Sementara itu, di antara saudara dari ibu angkat Asih tidak ada seorang pun menyatakan kesiapannya untuk merawat Asih. Salah seorang di antara mereka, bahkan, dengan enteng mengatakan, “Itu bukan urusan saya”. Tentu kata-kata tersebut mendapat reaksi keras.

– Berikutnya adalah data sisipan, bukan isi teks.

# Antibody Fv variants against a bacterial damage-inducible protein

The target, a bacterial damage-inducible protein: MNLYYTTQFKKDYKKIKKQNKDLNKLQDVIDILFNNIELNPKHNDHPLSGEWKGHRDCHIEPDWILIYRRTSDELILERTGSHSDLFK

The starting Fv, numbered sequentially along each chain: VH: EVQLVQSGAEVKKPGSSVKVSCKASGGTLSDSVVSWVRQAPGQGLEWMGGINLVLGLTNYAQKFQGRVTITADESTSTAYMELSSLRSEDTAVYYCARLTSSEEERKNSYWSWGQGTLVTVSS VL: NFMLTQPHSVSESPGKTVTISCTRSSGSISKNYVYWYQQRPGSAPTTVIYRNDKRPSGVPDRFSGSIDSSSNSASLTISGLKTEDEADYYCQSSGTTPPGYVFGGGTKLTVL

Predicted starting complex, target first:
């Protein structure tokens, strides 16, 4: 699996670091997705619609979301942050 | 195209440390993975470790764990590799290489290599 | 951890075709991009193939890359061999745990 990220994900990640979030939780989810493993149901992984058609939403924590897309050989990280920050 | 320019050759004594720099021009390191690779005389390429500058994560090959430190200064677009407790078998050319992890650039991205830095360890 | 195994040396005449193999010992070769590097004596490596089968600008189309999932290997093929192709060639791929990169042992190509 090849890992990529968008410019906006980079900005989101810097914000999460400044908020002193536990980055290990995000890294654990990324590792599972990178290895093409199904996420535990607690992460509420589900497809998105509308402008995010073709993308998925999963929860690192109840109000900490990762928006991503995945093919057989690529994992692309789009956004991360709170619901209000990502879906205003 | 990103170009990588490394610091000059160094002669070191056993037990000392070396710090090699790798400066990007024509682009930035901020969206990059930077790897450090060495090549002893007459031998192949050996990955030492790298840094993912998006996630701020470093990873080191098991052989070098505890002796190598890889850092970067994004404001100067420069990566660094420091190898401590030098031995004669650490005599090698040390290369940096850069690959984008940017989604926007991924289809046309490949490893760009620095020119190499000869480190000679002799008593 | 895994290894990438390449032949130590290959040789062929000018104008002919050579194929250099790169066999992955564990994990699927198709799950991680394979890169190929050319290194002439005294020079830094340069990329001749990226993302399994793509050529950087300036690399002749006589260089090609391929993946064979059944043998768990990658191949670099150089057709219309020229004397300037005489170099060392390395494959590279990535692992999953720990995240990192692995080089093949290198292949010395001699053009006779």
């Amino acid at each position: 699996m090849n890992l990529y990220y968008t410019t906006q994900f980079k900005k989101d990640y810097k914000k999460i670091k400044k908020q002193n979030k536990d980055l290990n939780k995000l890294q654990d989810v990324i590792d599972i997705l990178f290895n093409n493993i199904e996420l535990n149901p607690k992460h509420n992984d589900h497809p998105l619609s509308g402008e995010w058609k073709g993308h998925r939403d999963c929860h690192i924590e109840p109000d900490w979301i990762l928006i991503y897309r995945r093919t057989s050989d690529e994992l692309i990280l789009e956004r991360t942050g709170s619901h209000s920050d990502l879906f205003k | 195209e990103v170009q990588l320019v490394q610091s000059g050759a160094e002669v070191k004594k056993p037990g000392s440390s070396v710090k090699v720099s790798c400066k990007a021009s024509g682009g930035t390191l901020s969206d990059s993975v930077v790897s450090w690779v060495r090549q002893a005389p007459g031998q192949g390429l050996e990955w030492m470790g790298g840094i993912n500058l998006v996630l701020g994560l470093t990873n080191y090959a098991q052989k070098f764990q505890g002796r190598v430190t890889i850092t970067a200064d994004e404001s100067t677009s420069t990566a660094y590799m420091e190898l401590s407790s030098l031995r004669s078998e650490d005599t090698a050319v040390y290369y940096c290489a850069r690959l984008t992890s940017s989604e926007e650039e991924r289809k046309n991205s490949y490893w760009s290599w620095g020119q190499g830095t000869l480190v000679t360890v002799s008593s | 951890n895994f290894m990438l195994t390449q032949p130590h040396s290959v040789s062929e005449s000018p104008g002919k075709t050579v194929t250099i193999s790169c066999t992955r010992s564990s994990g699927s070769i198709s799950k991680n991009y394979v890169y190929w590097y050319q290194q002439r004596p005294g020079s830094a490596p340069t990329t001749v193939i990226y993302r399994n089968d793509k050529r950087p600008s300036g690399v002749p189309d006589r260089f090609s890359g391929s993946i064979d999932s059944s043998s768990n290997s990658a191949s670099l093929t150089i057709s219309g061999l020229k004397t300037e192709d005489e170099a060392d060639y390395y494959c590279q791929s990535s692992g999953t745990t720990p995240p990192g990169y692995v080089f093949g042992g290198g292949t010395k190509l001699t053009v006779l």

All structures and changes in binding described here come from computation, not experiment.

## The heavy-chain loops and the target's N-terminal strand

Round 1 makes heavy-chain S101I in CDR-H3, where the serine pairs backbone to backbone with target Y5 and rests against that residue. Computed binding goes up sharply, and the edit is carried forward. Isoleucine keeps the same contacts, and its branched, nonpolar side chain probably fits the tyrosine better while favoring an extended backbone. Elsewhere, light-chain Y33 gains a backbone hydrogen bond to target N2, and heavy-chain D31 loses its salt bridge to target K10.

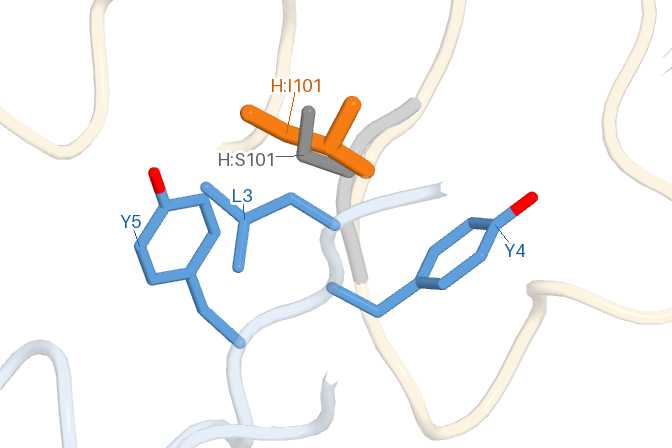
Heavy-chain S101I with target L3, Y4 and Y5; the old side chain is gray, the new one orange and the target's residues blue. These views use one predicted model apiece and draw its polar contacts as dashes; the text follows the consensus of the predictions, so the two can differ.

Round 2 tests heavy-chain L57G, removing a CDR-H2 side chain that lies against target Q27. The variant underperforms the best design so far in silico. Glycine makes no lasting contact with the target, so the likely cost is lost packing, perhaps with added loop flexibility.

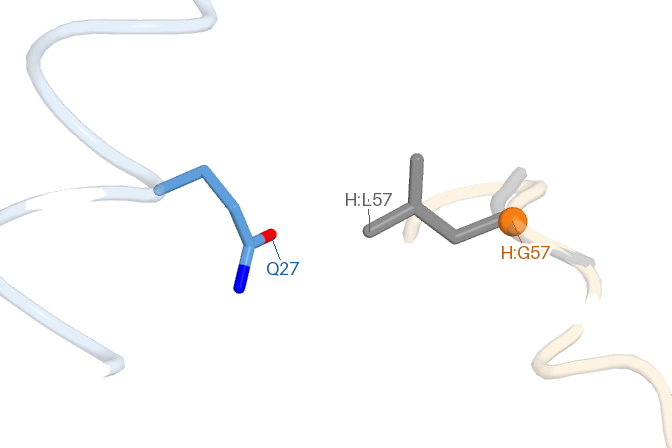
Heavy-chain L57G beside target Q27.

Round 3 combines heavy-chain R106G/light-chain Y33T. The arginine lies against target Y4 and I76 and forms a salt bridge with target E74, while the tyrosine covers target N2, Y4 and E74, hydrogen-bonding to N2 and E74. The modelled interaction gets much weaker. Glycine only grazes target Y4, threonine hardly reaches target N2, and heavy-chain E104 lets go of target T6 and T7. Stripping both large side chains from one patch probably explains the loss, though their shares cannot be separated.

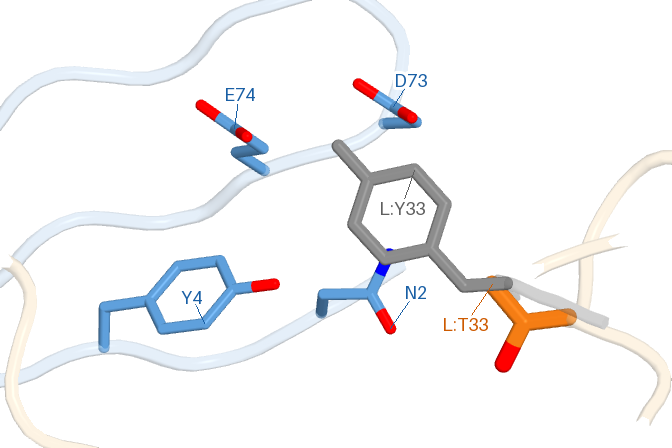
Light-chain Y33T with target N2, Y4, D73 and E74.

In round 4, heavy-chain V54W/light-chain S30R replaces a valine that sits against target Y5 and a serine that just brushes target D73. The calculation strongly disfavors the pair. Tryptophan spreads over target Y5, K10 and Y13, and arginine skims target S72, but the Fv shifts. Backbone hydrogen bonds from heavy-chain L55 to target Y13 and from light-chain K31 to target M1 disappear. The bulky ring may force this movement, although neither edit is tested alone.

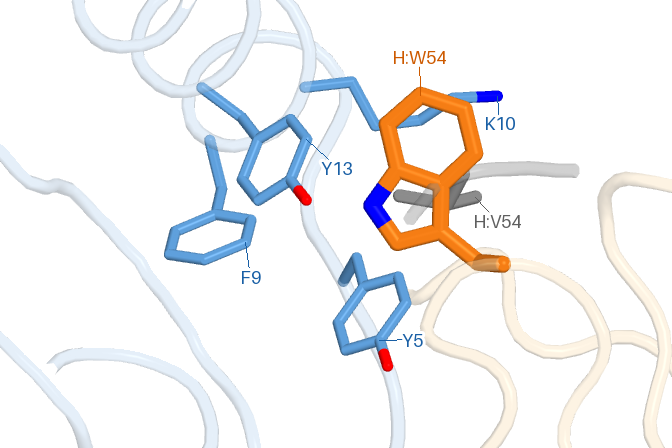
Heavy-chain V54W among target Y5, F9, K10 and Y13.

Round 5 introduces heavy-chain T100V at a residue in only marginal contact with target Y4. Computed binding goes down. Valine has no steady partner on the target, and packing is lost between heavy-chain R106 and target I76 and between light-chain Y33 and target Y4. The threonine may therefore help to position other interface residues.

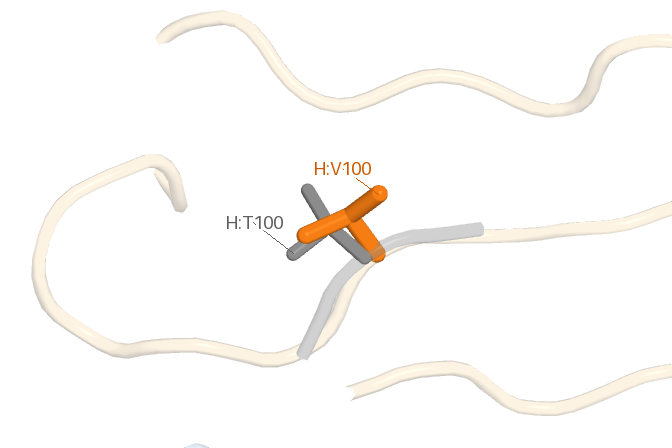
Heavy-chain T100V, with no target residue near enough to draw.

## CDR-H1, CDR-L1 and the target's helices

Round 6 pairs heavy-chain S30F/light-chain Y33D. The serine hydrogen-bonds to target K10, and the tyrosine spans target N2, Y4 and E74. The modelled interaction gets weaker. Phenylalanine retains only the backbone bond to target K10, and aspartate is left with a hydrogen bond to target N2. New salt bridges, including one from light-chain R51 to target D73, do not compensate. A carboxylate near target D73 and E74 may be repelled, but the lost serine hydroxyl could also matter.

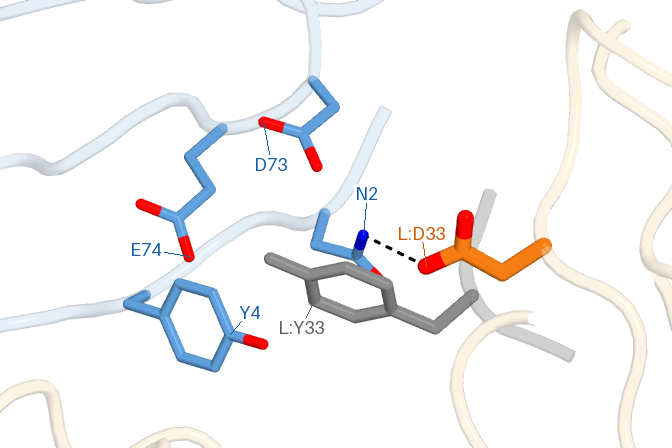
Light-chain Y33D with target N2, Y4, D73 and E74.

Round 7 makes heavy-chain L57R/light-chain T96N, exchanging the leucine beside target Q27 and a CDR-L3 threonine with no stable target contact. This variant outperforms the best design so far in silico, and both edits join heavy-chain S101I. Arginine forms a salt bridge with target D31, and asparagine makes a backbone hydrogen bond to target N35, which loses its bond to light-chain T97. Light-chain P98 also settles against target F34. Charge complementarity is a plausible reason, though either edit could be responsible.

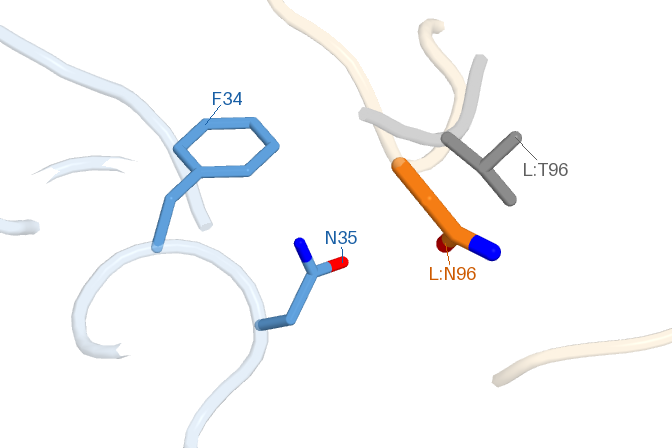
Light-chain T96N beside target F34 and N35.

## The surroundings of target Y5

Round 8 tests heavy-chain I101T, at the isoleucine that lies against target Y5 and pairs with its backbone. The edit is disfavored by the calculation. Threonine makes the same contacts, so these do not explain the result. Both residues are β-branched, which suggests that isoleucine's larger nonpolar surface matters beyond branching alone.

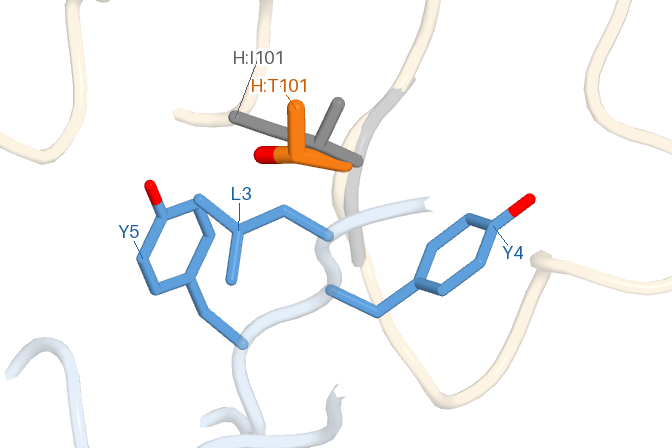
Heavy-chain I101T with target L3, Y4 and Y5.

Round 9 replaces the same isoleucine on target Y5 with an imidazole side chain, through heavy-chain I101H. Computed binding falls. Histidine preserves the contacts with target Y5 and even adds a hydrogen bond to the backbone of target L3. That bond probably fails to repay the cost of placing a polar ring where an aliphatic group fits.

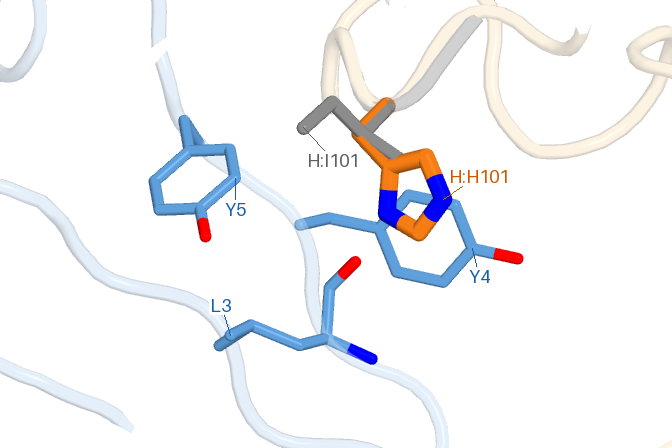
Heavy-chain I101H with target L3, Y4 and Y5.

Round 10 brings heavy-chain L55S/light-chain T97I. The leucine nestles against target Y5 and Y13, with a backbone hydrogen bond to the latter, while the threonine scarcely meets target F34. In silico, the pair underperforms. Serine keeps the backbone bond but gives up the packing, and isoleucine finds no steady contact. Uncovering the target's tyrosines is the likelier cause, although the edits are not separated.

Muslim mukmin yang berakhlak mulia tentu memperlakukannya dengan baik. Mereka mau bertegur sapa. Bahkan, manakala dimintai uang jajan dan makan pun dengan senang memberinya. Semua itu dilakukannya tanpa merasa terbebani, bahkan, menganggapnya sebagai kesempatan berbuat kebaikan. Mereka yakin bahwa Allah Subhanahu wa Ta’ala pasti menyediakan pahala yang berlipat ganda. Semua yang dilakukannya dinyatakan sebagai investasi yang hasilnya pasti dinikmati di akhirat.
Mereka selalu berusaha melindungi Asih dari segala perundungan. Perlakuan yang demikian menyebabkan Asih merasa nyaman, Dia mau curhat seperti anak kecil yang curhat kepada ibunya. Kalau kesal karena dirundung, tanpa ragu sedikit pun dia curhat sambil menangis. Masyaallah!